Hyperphosphorylation occurs when a biochemical with multiple phosphorylation sites is fully saturated. Hyperphosphorylation is one of the signalling mechanisms used by the cell to regulate mitosis. When these mechanisms fail, developmental problems or cancer are a likely outcome. The mechanism appears to be largely conserved throughout eukaryote species.

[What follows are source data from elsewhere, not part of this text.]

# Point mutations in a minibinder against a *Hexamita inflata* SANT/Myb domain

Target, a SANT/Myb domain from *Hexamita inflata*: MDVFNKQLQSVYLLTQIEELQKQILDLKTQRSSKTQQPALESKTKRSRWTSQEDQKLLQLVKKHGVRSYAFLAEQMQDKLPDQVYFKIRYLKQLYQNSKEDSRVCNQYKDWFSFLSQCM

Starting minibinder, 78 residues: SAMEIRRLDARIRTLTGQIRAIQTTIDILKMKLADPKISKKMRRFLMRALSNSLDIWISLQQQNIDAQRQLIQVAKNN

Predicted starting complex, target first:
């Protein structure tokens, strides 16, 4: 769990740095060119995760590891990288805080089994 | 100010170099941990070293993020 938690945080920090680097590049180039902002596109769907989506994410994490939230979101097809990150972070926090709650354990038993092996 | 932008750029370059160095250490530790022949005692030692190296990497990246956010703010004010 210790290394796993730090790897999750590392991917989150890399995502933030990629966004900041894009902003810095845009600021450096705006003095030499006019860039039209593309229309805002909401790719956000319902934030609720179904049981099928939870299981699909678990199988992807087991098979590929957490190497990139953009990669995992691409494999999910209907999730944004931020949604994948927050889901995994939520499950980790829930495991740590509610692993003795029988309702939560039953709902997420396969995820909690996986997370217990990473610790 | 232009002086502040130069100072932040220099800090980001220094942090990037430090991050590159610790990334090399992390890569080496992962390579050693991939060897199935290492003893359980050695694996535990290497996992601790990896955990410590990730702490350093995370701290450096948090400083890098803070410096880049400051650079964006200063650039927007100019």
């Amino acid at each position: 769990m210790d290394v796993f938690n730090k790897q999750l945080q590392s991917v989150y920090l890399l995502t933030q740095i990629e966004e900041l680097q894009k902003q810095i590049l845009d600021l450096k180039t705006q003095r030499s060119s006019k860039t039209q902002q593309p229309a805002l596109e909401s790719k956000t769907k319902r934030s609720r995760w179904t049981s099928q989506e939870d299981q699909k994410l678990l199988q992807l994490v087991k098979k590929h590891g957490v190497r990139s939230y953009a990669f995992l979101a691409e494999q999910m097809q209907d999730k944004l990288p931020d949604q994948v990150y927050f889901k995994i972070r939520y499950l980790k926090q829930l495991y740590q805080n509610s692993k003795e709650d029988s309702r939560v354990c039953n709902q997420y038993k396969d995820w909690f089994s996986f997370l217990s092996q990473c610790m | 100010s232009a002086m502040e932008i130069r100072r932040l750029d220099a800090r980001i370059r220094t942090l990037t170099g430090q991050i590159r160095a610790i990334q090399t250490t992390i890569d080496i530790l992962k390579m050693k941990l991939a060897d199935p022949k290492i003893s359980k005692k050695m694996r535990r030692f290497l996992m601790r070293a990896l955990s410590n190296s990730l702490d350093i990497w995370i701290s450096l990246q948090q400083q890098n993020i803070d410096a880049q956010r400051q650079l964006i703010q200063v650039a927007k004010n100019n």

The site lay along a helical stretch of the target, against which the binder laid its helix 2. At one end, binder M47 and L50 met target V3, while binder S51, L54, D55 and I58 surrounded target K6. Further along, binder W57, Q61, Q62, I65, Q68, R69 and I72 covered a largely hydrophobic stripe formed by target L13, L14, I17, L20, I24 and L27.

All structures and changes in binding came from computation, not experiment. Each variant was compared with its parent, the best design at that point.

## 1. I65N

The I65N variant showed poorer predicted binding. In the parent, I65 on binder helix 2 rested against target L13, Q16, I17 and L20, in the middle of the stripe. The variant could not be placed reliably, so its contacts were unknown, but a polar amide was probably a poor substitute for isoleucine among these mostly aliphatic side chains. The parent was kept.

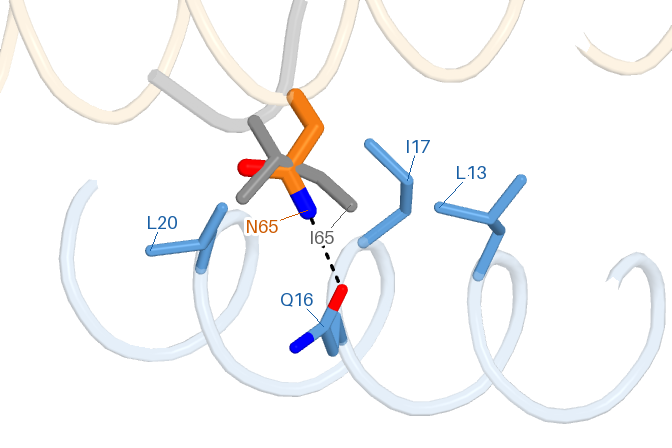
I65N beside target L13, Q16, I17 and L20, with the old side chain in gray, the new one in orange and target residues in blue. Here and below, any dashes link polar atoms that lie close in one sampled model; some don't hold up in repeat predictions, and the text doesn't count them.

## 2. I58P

The dynamics of mitosis are similar to a state machine. In a healthy cell, checkpoints between phases, permit a new phase to begin only when the previous phase is complete and successful. At these checkpoints, gatekeeper molecules block or allow events, depending on their level of phosphorylation. Kinases are responsible for adding phosphate groups and phosphatases for removing them. Cyclins are molecules that manage the timing of cell cycle events. Cyclin dependent kinases pair up with cyclins to become operational. Cyclins are named because they are created or destroyed at predetermined points within the cell cycle. Kinase inhibitors add another level of modulation. Kinase inhibitors are grouped into classes and are assigned not very descriptive acronyms. These include INKS for inhibitors of kinase, KIPS for kinase inhibitors and CKIPS for cyclin dependent kinases inhibitors.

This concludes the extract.